Give back exactly the stretch of data below from the line holding "The binder's fourth" through the line holding "Prediction: Yes, far", both ends included, and leave the remaining lines out.

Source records
>>>>

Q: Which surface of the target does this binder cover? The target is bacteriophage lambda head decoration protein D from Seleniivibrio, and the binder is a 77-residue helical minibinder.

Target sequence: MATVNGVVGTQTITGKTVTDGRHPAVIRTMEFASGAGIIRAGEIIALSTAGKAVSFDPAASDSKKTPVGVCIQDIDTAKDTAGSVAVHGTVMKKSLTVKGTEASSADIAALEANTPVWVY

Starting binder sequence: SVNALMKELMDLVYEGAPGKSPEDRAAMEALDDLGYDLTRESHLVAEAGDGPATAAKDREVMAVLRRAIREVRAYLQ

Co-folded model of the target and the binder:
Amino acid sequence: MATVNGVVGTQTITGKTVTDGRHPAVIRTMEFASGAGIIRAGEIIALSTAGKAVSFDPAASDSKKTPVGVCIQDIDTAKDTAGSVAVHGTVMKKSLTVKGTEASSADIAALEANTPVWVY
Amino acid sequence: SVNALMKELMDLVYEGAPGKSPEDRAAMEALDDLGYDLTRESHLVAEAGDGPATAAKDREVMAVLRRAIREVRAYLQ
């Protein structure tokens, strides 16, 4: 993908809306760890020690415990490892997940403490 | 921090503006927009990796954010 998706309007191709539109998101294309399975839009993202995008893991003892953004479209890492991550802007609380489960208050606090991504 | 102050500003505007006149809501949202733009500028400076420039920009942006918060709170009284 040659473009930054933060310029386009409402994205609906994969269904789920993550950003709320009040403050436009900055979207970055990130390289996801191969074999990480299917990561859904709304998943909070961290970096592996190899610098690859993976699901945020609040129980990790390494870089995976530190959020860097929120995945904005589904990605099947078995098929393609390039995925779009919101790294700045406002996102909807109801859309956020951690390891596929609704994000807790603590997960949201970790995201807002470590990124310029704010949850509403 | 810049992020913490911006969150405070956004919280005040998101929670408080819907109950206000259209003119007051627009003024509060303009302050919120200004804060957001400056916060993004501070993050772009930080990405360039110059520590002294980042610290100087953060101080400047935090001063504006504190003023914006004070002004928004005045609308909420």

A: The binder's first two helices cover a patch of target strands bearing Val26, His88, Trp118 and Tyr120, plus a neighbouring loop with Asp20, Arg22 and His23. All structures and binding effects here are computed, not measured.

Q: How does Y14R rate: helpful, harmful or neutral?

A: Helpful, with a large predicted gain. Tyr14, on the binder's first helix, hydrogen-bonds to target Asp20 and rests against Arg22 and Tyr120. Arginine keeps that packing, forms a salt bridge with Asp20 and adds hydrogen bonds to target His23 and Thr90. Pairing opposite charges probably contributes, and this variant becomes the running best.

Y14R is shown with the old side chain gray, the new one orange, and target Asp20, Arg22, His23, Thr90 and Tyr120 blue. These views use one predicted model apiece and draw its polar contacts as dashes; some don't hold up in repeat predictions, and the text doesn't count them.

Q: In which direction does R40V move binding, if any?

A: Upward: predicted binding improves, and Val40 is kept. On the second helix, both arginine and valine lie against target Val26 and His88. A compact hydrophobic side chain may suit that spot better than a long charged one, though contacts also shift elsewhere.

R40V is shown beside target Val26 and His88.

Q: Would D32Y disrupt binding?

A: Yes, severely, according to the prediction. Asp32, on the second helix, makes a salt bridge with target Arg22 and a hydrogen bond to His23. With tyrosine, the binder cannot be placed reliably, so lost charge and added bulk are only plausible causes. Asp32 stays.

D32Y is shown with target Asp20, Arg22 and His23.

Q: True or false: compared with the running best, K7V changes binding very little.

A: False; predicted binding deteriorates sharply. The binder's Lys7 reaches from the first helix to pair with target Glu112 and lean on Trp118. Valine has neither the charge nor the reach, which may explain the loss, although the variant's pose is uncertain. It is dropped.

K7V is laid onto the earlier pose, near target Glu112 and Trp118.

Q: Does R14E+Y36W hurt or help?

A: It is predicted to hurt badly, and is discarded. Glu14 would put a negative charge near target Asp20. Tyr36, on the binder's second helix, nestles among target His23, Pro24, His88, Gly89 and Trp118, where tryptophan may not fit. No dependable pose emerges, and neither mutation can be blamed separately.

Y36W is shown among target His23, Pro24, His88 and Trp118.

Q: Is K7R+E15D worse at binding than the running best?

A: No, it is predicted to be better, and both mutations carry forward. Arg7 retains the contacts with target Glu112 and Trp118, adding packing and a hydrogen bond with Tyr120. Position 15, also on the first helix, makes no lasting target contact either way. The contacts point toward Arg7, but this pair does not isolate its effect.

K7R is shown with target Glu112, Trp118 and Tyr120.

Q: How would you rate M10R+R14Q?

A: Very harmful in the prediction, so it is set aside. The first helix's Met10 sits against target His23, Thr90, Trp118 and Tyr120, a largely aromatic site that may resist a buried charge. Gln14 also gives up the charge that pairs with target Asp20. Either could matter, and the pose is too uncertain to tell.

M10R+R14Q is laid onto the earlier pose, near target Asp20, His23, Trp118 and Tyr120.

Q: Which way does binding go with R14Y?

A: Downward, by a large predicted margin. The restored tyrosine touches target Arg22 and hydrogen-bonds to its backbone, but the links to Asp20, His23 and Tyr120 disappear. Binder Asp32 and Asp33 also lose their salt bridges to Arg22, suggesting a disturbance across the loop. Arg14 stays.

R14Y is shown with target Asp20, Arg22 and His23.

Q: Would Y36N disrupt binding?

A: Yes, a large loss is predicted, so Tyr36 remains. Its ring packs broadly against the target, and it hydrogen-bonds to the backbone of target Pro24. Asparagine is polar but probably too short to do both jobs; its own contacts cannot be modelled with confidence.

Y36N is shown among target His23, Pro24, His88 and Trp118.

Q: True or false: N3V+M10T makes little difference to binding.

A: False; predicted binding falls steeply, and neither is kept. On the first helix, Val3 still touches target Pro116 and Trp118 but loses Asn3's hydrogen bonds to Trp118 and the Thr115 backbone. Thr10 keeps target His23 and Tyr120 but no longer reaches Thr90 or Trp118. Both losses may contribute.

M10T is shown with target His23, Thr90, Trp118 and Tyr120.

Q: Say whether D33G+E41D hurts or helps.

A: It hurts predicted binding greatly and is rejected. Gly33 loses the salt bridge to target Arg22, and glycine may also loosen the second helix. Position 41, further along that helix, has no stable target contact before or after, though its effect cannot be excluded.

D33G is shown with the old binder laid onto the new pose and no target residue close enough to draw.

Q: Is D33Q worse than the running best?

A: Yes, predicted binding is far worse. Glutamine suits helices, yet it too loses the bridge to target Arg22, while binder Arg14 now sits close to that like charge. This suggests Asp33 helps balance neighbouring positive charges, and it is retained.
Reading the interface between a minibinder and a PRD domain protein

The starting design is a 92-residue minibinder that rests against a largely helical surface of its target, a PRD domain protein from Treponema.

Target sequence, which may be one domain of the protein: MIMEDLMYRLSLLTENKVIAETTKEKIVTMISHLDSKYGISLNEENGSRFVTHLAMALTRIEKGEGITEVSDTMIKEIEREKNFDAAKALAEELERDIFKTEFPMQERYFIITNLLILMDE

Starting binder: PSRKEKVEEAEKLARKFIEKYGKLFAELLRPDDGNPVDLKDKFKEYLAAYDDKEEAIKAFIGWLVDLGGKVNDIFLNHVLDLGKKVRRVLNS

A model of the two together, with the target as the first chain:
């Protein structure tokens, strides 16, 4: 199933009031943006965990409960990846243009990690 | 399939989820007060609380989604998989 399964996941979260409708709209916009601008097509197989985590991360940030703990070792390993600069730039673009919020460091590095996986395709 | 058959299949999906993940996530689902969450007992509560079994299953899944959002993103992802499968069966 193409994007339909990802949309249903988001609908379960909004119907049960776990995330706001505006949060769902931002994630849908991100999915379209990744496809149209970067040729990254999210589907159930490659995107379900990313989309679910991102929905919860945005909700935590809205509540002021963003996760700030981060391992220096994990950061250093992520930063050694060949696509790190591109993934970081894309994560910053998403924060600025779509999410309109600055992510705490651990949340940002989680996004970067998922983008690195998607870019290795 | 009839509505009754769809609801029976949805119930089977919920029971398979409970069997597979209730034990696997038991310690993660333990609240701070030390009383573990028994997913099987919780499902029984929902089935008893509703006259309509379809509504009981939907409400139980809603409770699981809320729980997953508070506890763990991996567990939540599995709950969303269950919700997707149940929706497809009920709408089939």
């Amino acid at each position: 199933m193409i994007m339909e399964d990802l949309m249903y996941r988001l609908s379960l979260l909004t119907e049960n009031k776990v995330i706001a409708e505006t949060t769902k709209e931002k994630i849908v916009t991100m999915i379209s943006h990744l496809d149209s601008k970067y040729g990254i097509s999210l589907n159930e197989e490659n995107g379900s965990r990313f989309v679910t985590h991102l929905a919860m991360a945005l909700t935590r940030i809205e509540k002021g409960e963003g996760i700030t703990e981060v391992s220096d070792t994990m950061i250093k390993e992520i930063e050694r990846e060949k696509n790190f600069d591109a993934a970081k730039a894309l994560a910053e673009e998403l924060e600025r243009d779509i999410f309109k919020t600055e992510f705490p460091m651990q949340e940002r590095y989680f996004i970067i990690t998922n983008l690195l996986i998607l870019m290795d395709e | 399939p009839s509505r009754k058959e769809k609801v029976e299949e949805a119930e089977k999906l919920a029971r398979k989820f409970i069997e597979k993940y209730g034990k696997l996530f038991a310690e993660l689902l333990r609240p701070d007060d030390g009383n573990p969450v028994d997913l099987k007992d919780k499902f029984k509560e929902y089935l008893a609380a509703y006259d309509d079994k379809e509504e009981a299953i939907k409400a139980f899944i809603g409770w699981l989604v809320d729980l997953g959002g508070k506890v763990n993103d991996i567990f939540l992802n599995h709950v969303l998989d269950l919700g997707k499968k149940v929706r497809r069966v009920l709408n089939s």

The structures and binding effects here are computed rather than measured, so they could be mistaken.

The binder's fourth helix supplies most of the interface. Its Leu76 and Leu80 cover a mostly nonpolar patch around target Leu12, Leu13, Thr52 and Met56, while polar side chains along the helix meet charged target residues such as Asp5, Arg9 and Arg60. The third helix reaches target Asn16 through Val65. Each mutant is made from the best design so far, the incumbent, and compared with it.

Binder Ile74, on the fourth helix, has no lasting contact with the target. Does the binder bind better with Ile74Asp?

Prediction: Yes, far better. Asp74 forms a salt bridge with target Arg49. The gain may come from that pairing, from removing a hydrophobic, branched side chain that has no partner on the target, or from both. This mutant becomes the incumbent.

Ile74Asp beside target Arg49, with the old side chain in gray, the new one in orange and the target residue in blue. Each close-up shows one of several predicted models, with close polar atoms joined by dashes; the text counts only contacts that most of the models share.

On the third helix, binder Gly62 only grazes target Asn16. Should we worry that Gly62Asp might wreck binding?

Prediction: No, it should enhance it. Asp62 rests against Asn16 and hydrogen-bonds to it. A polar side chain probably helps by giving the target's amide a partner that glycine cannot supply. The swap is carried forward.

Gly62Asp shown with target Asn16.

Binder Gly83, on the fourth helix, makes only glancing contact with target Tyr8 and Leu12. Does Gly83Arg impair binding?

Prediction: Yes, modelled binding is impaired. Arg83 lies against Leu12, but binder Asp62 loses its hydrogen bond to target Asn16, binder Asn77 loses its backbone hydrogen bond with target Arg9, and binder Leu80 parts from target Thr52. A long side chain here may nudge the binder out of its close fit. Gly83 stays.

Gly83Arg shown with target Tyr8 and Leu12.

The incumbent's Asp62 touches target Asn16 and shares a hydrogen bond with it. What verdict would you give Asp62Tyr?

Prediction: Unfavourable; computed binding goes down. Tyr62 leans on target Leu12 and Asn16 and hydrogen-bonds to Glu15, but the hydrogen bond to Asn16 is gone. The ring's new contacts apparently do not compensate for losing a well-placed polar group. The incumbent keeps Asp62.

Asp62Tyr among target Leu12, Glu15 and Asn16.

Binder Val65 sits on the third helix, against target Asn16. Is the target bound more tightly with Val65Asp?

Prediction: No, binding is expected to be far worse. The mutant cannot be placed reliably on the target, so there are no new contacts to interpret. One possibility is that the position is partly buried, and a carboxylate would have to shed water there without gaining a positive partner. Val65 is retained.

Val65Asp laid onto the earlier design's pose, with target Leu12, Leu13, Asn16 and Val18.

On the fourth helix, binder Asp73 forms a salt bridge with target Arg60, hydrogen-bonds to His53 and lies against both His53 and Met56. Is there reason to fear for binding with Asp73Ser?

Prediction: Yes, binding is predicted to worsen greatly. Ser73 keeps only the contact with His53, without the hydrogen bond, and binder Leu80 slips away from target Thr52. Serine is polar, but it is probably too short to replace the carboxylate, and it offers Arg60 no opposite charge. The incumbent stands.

<<<<

* _RESULT OF THIS EXERCISE_:
The binder's fourth helix supplies most of the interface. Its Leu76 and Leu80 cover a mostly nonpolar patch around target Leu12, Leu13, Thr52 and Met56, while polar side chains along the helix meet charged target residues such as Asp5, Arg9 and Arg60. The third helix reaches target Asn16 through Val65. Each mutant is made from the best design so far, the incumbent, and compared with it.

Binder Ile74, on the fourth helix, has no lasting contact with the target. Does the binder bind better with Ile74Asp?

Prediction: Yes, far better. Asp74 forms a salt bridge with target Arg49. The gain may come from that pairing, from removing a hydrophobic, branched side chain that has no partner on the target, or from both. This mutant becomes the incumbent.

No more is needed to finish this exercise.